“Meantime, Uncle George, I suppose you had found the Bone Cabin quarry,” said the boy, anxious to bring his uncle back to the story of the discovery.
“We first found that quarry in the autumn of the year we began work on the Como Bluffs,” the professor replied. “One of our fellows was doing a little prospecting over the plains, as we felt we had exhausted the Como Bluffs specimens that had been exposed so far. Now, if you remember, Perry, as we rode out here this afternoon, we sighted the Laramie Mountains and the Freeze Out Hills and I pointed out to you that they were quite recent in origin. As those ranges were uplifted, they crushed together the surface of the level plains and crumpled them into rock waves. Erosion cut away the tops of those waves and exposed the rock at the edges, though, of course, the lower parts of these rock waves are still underground and it will take the erosion of many centuries to expose them. The bone-hunters of the future will find more treasures waiting for them on the Laramie Plains, just as we have done.
“You remember, Perry, I showed you the irregularities of the bone layer. At the place where you started up that prong-horn antelope to-day, the bone layer was level, and that little gully where you retrieved that sage chicken you shot, just before dinner, was the trough of one of those rock waves. The Laramie Plains are like a huge graveyard of the giant saurians which has been crumpled like a sheet of paper. So, when we had almost finished with the Como Bluffs, we decided to prospect across the plains, watching carefully for each place that might be the top of one of these waves, and therefore might be an exposure of the fossil-bearing fresh-water rock.
“As the second in command of our party was riding over the plains, keeping a sharp lookout for the characteristic lie of the land, he noticed a little hillock.

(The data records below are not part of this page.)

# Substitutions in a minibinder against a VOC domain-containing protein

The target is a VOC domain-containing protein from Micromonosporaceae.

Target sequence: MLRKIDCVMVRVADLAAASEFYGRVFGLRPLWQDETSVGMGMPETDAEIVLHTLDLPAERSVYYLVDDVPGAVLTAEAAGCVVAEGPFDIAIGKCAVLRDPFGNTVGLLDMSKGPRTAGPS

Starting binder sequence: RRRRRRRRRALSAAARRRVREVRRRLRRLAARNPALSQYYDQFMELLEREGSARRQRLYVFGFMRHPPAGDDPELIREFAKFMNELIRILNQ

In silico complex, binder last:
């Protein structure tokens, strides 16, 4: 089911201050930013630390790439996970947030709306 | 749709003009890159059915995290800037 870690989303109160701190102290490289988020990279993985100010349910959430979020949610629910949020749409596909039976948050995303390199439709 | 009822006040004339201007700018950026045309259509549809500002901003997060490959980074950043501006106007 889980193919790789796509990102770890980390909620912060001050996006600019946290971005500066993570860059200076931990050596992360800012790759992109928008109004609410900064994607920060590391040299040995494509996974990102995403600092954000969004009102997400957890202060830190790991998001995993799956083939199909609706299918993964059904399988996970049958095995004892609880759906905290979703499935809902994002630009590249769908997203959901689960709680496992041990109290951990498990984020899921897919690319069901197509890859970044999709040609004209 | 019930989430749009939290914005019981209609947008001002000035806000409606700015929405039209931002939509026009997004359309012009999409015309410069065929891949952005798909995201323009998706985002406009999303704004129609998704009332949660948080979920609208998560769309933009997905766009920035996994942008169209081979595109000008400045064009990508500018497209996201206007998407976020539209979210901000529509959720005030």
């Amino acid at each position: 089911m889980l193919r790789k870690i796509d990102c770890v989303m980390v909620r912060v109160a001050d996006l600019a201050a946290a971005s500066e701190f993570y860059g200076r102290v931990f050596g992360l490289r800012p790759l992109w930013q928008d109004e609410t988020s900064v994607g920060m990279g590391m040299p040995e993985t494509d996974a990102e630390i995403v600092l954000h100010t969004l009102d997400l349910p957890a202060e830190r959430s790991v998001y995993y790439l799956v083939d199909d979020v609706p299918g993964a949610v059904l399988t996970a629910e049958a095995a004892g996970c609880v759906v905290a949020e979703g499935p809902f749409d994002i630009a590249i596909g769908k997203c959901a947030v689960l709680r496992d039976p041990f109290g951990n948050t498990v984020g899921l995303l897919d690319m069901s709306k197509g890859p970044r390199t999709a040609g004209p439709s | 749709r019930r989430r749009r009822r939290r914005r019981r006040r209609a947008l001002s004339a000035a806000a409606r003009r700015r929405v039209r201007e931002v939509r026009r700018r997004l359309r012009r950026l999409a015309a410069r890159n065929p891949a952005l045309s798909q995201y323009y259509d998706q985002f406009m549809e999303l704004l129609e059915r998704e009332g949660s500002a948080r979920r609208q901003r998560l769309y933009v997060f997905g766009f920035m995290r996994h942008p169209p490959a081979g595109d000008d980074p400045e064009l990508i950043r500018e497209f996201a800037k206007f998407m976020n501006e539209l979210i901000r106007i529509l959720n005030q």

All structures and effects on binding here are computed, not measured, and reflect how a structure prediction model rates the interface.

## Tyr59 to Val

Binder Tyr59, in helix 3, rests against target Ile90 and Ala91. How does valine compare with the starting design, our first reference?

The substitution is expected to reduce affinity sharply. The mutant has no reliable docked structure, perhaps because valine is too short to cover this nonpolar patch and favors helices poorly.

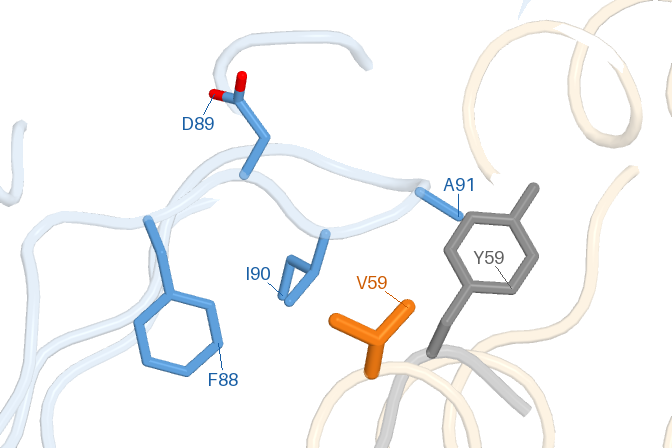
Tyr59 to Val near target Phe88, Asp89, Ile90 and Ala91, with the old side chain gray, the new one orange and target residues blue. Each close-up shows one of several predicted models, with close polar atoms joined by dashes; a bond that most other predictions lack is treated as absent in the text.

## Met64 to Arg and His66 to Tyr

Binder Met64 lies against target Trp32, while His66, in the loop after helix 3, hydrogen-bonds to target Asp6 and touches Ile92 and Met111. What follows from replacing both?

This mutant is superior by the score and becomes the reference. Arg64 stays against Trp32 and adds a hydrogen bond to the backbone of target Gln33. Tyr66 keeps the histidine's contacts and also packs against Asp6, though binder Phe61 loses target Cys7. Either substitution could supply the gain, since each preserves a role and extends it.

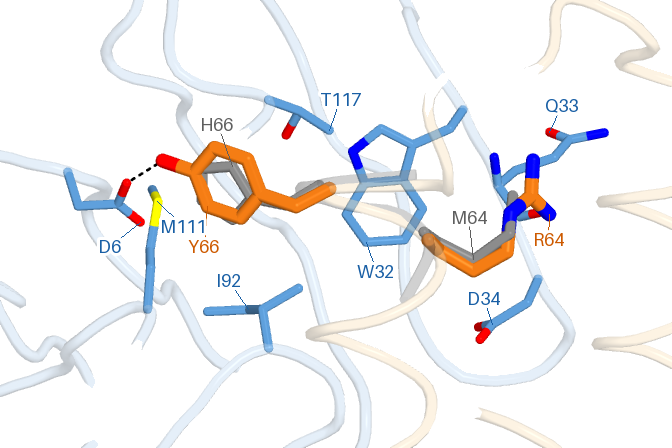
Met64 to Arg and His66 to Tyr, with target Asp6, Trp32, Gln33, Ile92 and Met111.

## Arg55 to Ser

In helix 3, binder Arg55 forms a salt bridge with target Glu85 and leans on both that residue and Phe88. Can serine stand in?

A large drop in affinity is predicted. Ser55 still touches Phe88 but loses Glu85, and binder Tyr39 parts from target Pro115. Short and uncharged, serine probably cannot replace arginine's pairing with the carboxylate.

Not being a part of the usual wave formation, it did not strike him forcibly, but, in riding past, he noticed a number of brownish masses that looked like sandstone concretions. Brown sandstone is not plentiful in that region, so he looked a little more closely.
“Suddenly he pulled up with a jerk. There, at least, was something that was not sandstone! A less experienced eye would have passed the boulder by, but the Museum expert was too keen a man not to have quick perception. Another, and another and yet another! He hopped off his pony, dropped the reins, and came to the hillock.
“The entire mound was made of dinosaur bones!
“All the dark-brown boulders were the remains of ponderous fossils which had slowly washed out from a great dinosaur bed beneath. The bones had been so thickly strewn that they had held the soil together against erosion. The explorer climbed the little hillock, and there, near the top, was the abandoned dugout foundation of a shanty that some Mexican herder had built there many a year ago. It was a shallow cellar, only a few feet deep.
“The foundation was lined with a wall of fossil bones! These huge petrified blocks which the herder had only thought of as stones and used as a base for his shanty, were treasures that are now of incalculable value to the scientific world. To the trained eye, this hillock was like a sign-post slowly erected by Nature during millions of years to point the way to the great cemetery below where the most gigantic of her children lay buried.
“It was in the late spring of next year that I came on the scene. The hillock was a mass of glowing color. Wild flowers were blooming everywhere. The cacti were in full blossom, and the dwarf bushes of the desert were in the few weeks of their greenness. Half-hidden amid the flowers and the cacti were these brown boulders which had been found to be bones.
“All the three great kinds of dinosaurs were there, Perry. The bones of the huge Brontosaurus and Camarasaurus lay beneath that hillock of the great army of Amphibious Dinosaurs, those monsters with blunt pointed teeth and blunt claw, with limbs and feet like elephants, unarmored five toed, with long neck and small head; only the most tremendous of them, the Brachiosaurus, was missing. These Amphibious Dinosaurs were the largest creatures that ever trod the world, Perry, and their bulk was too great for them to have lived any other than a marsh life, when the buoyancy of the water in part sustained the weight of their enormous bodies.